··· Data to process

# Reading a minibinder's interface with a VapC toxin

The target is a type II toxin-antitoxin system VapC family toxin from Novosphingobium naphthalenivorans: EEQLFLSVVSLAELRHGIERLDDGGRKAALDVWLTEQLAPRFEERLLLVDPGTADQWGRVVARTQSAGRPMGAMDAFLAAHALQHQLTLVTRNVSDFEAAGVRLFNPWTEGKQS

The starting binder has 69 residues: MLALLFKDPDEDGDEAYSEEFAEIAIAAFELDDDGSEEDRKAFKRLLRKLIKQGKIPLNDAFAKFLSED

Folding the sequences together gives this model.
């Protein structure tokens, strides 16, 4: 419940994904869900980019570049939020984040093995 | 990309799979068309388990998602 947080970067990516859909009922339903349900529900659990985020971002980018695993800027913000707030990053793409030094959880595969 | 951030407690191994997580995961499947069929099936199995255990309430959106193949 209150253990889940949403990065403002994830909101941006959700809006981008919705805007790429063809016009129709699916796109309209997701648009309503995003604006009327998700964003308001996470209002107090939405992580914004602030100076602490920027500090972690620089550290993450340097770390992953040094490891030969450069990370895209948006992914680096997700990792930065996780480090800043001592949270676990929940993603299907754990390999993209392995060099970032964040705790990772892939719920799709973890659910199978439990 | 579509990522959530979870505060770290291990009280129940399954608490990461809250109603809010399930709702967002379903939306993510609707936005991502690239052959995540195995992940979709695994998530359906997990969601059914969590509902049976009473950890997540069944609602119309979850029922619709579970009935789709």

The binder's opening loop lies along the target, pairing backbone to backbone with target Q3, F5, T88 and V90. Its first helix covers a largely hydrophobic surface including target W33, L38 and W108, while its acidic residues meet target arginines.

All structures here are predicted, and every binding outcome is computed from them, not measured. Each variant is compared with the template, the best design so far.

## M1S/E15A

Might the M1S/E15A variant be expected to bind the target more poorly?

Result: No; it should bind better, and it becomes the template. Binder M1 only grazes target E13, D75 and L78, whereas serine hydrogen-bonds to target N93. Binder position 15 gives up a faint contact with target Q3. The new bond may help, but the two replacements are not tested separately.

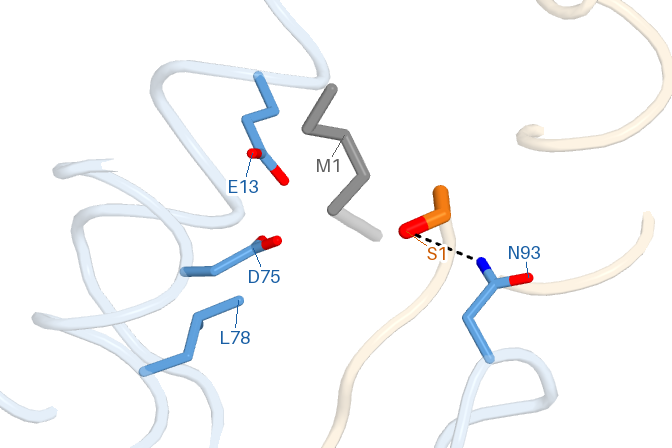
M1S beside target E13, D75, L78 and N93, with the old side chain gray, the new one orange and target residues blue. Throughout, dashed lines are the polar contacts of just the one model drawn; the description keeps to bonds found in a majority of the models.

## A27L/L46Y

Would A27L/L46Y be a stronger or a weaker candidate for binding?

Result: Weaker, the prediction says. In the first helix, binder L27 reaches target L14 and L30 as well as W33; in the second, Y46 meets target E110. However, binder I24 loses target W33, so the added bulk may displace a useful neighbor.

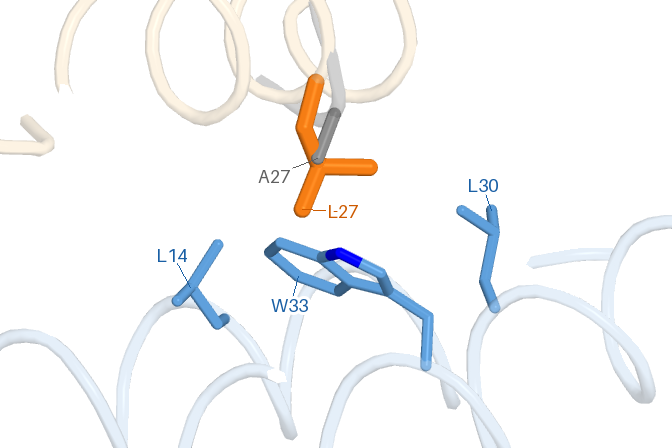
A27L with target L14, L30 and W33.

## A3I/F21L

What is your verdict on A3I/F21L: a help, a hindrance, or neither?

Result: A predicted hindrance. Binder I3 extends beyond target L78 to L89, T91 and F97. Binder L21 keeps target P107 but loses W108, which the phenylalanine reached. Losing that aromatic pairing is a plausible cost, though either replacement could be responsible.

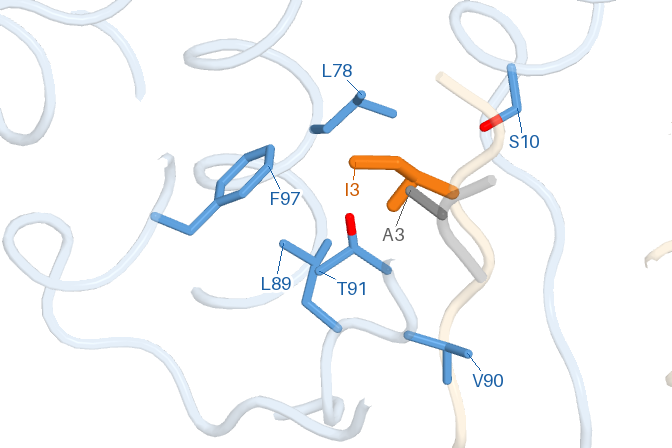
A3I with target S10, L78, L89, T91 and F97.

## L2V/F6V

······

Goal of the exercise.
What is asked for is an exact copy of the lines above from the one containing "The target is" through the one containing "Folding the sequences", and only those.

Output for this task.
The target is a type II toxin-antitoxin system VapC family toxin from Novosphingobium naphthalenivorans: EEQLFLSVVSLAELRHGIERLDDGGRKAALDVWLTEQLAPRFEERLLLVDPGTADQWGRVVARTQSAGRPMGAMDAFLAAHALQHQLTLVTRNVSDFEAAGVRLFNPWTEGKQS

The starting binder has 69 residues: MLALLFKDPDEDGDEAYSEEFAEIAIAAFELDDDGSEEDRKAFKRLLRKLIKQGKIPLNDAFAKFLSED

Folding the sequences together gives this model.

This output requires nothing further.